A comparative analysis of various investments:
PPF, other small savings schemes interest rates kept unchanged for September quarter.
The Pandemic Virus has taught us at least a few lessons:
- Staying safe and healthy is of paramount importance than anything else in life.
- Misfortunes and loss of income will impact us at any point in time without any advanced clue whatsoever. So Savings for such eventualities is a must.
- Instead of blindly investing, a study or consultation is necessary to save in different modes like Equity shares, MFs etc., apart from traditional Bank and Post office deposits. The former gives much better returns than the latter ones. The Equity shares give on an average rate of over 15 % p.a in the medium and long term and so also MFs whereas the Post office and Bank deposits offer much less and when compared to inflation sometimes it is negative ROI.
- Herein given the rate of interest in Post office deposits as announced by the GOI.
The government on Wednesday kept interest rates on small savings schemes, including PPF, NSC and SCSS unchanged for the second quarter of 2021-22 amid the COVID-19 pandemic.
Public Provident Fund (PPF) and National Savings Certificate (NSC) will continue to carry an annual interest rate of 7.1 percent and 6.8 percent, respectively, in the second quarter as well.
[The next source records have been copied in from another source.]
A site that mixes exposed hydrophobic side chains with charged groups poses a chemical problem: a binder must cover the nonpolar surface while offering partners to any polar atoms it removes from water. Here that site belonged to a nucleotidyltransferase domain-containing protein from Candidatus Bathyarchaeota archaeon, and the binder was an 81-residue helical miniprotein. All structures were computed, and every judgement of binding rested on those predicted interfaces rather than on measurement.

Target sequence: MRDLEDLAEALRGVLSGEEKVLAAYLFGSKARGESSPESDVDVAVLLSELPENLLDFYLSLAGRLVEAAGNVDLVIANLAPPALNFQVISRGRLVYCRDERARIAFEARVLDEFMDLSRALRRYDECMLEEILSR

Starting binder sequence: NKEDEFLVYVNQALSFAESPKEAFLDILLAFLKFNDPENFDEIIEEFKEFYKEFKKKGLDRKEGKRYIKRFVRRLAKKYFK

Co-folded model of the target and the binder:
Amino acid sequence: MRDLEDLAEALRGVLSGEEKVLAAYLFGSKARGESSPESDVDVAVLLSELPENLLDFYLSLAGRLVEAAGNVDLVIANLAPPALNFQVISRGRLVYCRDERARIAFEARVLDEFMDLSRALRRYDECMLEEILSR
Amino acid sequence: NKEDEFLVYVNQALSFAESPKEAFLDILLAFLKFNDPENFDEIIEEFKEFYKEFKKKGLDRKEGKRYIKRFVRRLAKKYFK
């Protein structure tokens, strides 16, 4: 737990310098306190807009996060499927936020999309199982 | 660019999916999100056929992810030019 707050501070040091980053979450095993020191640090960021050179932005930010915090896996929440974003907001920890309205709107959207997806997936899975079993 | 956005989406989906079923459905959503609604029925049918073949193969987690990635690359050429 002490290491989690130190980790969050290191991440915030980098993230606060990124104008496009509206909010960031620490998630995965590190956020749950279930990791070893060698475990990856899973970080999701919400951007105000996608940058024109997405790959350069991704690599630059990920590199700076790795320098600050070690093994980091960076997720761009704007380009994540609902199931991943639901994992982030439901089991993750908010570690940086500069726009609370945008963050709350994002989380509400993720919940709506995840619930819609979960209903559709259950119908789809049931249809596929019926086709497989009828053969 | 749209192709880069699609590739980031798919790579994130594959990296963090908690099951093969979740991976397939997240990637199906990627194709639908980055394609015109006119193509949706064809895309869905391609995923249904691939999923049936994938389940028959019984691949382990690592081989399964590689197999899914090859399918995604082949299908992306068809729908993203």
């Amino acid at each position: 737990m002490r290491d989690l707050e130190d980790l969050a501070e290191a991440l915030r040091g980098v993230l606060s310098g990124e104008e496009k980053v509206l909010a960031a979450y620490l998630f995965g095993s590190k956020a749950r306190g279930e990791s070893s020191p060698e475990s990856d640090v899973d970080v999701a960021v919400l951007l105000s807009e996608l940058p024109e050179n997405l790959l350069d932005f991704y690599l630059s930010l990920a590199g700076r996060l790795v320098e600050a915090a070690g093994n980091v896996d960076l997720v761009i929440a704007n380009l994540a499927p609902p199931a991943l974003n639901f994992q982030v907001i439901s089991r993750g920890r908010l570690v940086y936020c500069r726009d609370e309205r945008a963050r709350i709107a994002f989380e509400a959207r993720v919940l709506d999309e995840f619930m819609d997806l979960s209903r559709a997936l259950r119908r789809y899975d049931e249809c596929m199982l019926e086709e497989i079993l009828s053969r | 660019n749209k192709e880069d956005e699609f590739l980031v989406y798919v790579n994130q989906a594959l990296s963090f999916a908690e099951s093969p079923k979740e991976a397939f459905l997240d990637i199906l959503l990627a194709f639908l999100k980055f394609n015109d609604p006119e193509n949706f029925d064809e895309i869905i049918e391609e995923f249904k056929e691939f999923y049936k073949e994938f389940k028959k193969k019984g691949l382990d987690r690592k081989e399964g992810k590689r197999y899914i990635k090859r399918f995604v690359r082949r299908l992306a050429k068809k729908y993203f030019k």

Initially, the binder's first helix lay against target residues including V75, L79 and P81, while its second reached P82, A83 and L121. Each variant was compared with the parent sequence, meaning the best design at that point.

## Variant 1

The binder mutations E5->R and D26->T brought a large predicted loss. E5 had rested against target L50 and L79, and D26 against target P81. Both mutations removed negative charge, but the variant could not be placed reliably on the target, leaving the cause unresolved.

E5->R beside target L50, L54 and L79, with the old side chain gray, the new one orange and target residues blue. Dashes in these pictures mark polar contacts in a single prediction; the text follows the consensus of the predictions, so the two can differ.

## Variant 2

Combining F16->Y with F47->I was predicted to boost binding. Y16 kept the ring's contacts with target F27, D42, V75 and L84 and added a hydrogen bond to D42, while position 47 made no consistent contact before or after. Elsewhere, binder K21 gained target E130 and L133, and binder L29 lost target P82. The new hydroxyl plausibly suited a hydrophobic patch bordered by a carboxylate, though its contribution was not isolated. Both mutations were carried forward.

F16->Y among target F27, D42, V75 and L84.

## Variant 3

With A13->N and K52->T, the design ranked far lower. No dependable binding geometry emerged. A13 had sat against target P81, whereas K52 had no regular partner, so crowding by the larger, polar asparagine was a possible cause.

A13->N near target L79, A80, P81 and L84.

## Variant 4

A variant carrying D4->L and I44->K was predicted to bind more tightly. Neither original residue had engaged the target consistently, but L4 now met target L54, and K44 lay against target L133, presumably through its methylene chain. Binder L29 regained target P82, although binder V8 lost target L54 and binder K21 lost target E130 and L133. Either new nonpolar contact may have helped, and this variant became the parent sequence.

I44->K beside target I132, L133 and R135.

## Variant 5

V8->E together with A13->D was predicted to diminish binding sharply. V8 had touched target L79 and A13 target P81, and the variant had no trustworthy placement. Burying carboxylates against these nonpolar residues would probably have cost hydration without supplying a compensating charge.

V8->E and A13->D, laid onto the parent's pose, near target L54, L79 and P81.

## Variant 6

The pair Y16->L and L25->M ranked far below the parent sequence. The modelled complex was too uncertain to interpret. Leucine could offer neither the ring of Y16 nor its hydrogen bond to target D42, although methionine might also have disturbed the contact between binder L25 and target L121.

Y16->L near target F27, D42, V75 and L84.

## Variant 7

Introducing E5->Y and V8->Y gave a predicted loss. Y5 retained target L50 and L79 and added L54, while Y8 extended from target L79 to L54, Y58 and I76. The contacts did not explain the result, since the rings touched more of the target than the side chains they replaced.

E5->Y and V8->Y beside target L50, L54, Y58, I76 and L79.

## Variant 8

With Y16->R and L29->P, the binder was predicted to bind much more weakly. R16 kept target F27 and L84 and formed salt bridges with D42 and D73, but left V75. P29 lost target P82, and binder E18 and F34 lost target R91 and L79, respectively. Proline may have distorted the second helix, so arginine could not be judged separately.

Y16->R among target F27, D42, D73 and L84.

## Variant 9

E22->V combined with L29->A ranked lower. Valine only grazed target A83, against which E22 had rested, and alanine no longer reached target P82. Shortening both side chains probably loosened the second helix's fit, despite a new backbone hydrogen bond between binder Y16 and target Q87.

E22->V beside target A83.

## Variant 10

“The rates of interest on various small savings schemes for the second quarter of the financial year 2021-22 starting from July 1, 2021, and ending on September 30, 2021, shall remain unchanged from the current rates applicable for the first quarter (April 1, 2021 to June 30, 2021) for FY 2021-22,” the finance ministry said in a notification.
Amid the state assembly elections last quarter, the government after reducing rates on small savings scheme rolled back the rate cut, terming it an “oversight”. With that, the rates of such schemes continued to remain as they were during the January-March quarter.
It must be noted that interest rates for these small savings schemes are notified quarterly. Currently, India Post or Department of Posts, which runs postal services in the country, offers nine types of small saving schemes.
Here’s a look at the existing interest rates of small savings schemes:
Instrument | Interest rate |
Savings deposit | 4% |
1 year Time Deposit | 5.5% |
2 year Time Deposit | 5.5% |
3 year Time Deposit | 5.5% |
5 year Time Deposit | 6.7% |
5-year Recurring Deposit | 5.8% |
5-year Senior Citizen Savings Scheme | 7.4% |
5-year Monthly Income Account | 6.6% |
5-year National Savings Certificate | 6.8% |
Public Provident Fund | 7.1% |
Kisan Vikas Patra | 6.9% (will mature in 124 months) |
Sukanya Samriddhi Yojana | 7.6% |
These schemes carry the least risk among all investment options as they are recognized and validated by the government, according to experts.